WORK REQUEST: Each line below must be set down exactly; omit any image you find.

INFORMATION PROVIDED:
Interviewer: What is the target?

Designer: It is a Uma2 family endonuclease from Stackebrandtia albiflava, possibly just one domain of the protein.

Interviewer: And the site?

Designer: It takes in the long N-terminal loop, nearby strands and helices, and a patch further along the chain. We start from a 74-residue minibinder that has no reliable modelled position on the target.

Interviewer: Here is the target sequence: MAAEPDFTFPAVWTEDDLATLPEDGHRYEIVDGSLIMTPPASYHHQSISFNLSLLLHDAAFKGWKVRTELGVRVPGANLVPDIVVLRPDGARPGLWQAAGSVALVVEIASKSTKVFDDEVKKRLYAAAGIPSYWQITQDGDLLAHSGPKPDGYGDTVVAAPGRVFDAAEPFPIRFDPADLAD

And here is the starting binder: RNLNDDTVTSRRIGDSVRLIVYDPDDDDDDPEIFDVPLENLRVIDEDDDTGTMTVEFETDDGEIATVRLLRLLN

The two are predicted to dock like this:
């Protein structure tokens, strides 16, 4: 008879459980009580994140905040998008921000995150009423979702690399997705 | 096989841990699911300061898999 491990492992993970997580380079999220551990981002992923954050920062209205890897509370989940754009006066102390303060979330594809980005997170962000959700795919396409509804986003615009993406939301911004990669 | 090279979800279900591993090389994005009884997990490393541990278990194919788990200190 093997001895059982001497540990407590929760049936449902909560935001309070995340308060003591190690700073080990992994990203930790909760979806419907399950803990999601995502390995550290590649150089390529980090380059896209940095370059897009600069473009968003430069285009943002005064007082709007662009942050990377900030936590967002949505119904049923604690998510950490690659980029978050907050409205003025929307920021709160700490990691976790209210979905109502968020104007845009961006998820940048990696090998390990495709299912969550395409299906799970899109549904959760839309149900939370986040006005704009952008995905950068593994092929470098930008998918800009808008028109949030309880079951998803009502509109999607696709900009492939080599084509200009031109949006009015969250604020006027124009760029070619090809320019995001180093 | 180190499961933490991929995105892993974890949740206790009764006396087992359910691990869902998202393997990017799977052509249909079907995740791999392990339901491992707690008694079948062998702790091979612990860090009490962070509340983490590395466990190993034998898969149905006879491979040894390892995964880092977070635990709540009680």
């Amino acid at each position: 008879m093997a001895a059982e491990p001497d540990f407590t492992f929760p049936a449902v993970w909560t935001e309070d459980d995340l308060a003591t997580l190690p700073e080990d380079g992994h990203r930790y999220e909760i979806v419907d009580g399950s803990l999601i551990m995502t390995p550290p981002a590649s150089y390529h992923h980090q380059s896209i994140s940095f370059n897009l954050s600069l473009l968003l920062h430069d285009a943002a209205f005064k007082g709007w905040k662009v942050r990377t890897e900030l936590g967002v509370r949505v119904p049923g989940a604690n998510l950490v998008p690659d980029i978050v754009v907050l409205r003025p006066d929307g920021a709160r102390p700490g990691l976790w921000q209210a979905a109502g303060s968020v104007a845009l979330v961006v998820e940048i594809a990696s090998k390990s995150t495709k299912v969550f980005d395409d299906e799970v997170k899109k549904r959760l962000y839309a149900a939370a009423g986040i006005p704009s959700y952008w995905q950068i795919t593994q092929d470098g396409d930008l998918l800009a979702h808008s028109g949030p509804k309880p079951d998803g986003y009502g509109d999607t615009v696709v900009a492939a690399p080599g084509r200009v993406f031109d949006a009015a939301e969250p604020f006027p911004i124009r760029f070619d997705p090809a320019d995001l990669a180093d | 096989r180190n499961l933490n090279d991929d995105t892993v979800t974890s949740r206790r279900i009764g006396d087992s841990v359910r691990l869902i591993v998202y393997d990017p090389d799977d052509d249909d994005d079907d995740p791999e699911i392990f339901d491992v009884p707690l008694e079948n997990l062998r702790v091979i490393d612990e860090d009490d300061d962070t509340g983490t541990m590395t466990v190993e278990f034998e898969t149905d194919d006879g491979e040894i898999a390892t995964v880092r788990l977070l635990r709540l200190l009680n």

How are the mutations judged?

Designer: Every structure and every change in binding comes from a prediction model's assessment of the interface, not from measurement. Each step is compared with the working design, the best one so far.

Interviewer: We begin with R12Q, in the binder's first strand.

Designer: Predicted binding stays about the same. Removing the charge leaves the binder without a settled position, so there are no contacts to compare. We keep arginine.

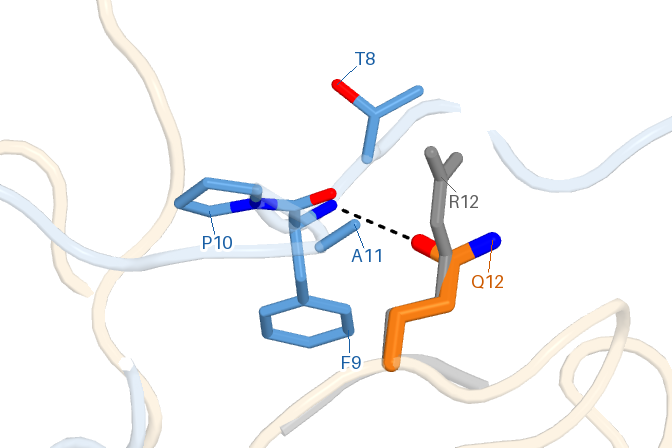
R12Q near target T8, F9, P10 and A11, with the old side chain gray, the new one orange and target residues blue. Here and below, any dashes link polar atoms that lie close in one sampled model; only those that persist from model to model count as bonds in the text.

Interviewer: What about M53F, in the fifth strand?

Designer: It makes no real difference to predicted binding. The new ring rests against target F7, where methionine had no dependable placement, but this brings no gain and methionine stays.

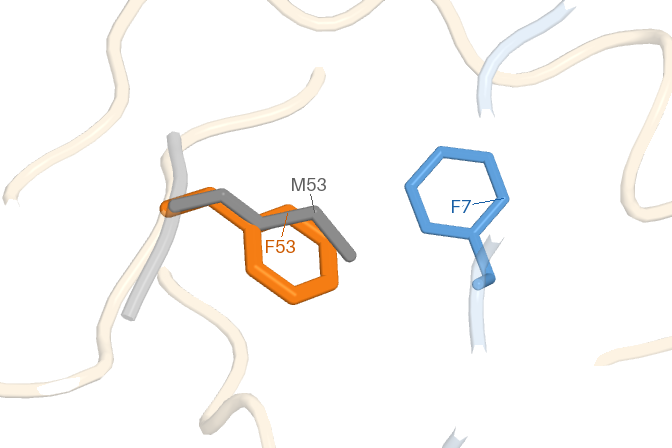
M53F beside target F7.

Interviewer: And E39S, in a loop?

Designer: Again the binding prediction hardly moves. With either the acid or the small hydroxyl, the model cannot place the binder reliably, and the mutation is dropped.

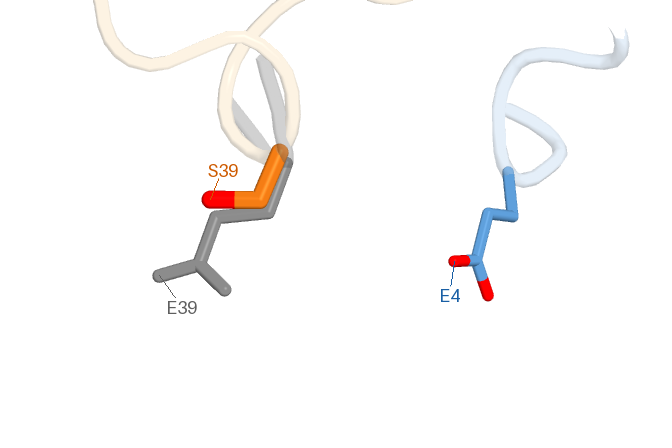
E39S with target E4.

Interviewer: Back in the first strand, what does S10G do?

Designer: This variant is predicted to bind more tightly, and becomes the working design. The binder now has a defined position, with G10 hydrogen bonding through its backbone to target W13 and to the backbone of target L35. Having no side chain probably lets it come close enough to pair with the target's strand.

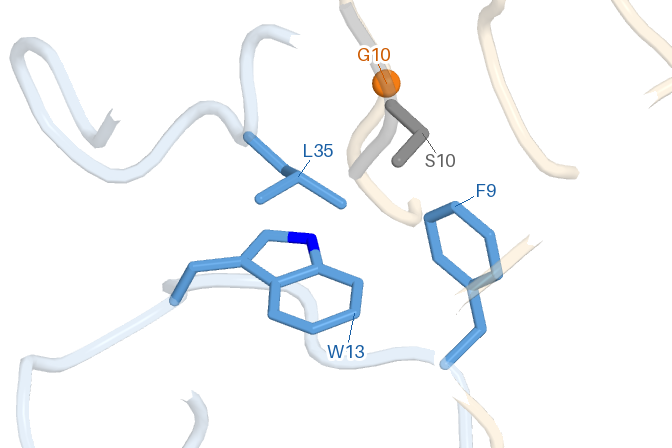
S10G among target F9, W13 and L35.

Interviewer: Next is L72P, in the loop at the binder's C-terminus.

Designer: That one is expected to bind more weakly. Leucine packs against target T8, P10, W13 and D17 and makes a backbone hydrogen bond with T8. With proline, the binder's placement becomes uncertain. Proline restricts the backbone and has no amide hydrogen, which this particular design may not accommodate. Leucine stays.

EXERCISE RESULT:
Interviewer: What is the target?

Designer: It is a Uma2 family endonuclease from Stackebrandtia albiflava, possibly just one domain of the protein.

Interviewer: And the site?

Designer: It takes in the long N-terminal loop, nearby strands and helices, and a patch further along the chain. We start from a 74-residue minibinder that has no reliable modelled position on the target.

Interviewer: Here is the target sequence: MAAEPDFTFPAVWTEDDLATLPEDGHRYEIVDGSLIMTPPASYHHQSISFNLSLLLHDAAFKGWKVRTELGVRVPGANLVPDIVVLRPDGARPGLWQAAGSVALVVEIASKSTKVFDDEVKKRLYAAAGIPSYWQITQDGDLLAHSGPKPDGYGDTVVAAPGRVFDAAEPFPIRFDPADLAD

And here is the starting binder: RNLNDDTVTSRRIGDSVRLIVYDPDDDDDDPEIFDVPLENLRVIDEDDDTGTMTVEFETDDGEIATVRLLRLLN

The two are predicted to dock like this:
């Protein structure tokens, strides 16, 4: 008879459980009580994140905040998008921000995150009423979702690399997705 | 096989841990699911300061898999 491990492992993970997580380079999220551990981002992923954050920062209205890897509370989940754009006066102390303060979330594809980005997170962000959700795919396409509804986003615009993406939301911004990669 | 090279979800279900591993090389994005009884997990490393541990278990194919788990200190 093997001895059982001497540990407590929760049936449902909560935001309070995340308060003591190690700073080990992994990203930790909760979806419907399950803990999601995502390995550290590649150089390529980090380059896209940095370059897009600069473009968003430069285009943002005064007082709007662009942050990377900030936590967002949505119904049923604690998510950490690659980029978050907050409205003025929307920021709160700490990691976790209210979905109502968020104007845009961006998820940048990696090998390990495709299912969550395409299906799970899109549904959760839309149900939370986040006005704009952008995905950068593994092929470098930008998918800009808008028109949030309880079951998803009502509109999607696709900009492939080599084509200009031109949006009015969250604020006027124009760029070619090809320019995001180093 | 180190499961933490991929995105892993974890949740206790009764006396087992359910691990869902998202393997990017799977052509249909079907995740791999392990339901491992707690008694079948062998702790091979612990860090009490962070509340983490590395466990190993034998898969149905006879491979040894390892995964880092977070635990709540009680």
């Amino acid at each position: 008879m093997a001895a059982e491990p001497d540990f407590t492992f929760p049936a449902v993970w909560t935001e309070d459980d995340l308060a003591t997580l190690p700073e080990d380079g992994h990203r930790y999220e909760i979806v419907d009580g399950s803990l999601i551990m995502t390995p550290p981002a590649s150089y390529h992923h980090q380059s896209i994140s940095f370059n897009l954050s600069l473009l968003l920062h430069d285009a943002a209205f005064k007082g709007w905040k662009v942050r990377t890897e900030l936590g967002v509370r949505v119904p049923g989940a604690n998510l950490v998008p690659d980029i978050v754009v907050l409205r003025p006066d929307g920021a709160r102390p700490g990691l976790w921000q209210a979905a109502g303060s968020v104007a845009l979330v961006v998820e940048i594809a990696s090998k390990s995150t495709k299912v969550f980005d395409d299906e799970v997170k899109k549904r959760l962000y839309a149900a939370a009423g986040i006005p704009s959700y952008w995905q950068i795919t593994q092929d470098g396409d930008l998918l800009a979702h808008s028109g949030p509804k309880p079951d998803g986003y009502g509109d999607t615009v696709v900009a492939a690399p080599g084509r200009v993406f031109d949006a009015a939301e969250p604020f006027p911004i124009r760029f070619d997705p090809a320019d995001l990669a180093d | 096989r180190n499961l933490n090279d991929d995105t892993v979800t974890s949740r206790r279900i009764g006396d087992s841990v359910r691990l869902i591993v998202y393997d990017p090389d799977d052509d249909d994005d079907d995740p791999e699911i392990f339901d491992v009884p707690l008694e079948n997990l062998r702790v091979i490393d612990e860090d009490d300061d962070t509340g983490t541990m590395t466990v190993e278990f034998e898969t149905d194919d006879g491979e040894i898999a390892t995964v880092r788990l977070l635990r709540l200190l009680n």

How are the mutations judged?

Designer: Every structure and every change in binding comes from a prediction model's assessment of the interface, not from measurement. Each step is compared with the working design, the best one so far.

Interviewer: We begin with R12Q, in the binder's first strand.

Designer: Predicted binding stays about the same. Removing the charge leaves the binder without a settled position, so there are no contacts to compare. We keep arginine.

R12Q near target T8, F9, P10 and A11, with the old side chain gray, the new one orange and target residues blue. Here and below, any dashes link polar atoms that lie close in one sampled model; only those that persist from model to model count as bonds in the text.

Interviewer: What about M53F, in the fifth strand?

Designer: It makes no real difference to predicted binding. The new ring rests against target F7, where methionine had no dependable placement, but this brings no gain and methionine stays.

M53F beside target F7.

Interviewer: And E39S, in a loop?

Designer: Again the binding prediction hardly moves. With either the acid or the small hydroxyl, the model cannot place the binder reliably, and the mutation is dropped.

E39S with target E4.

Interviewer: Back in the first strand, what does S10G do?

Designer: This variant is predicted to bind more tightly, and becomes the working design. The binder now has a defined position, with G10 hydrogen bonding through its backbone to target W13 and to the backbone of target L35. Having no side chain probably lets it come close enough to pair with the target's strand.

S10G among target F9, W13 and L35.

Interviewer: Next is L72P, in the loop at the binder's C-terminus.

Designer: That one is expected to bind more weakly. Leucine packs against target T8, P10, W13 and D17 and makes a backbone hydrogen bond with T8. With proline, the binder's placement becomes uncertain. Proline restricts the backbone and has no amide hydrogen, which this particular design may not accommodate. Leucine stays.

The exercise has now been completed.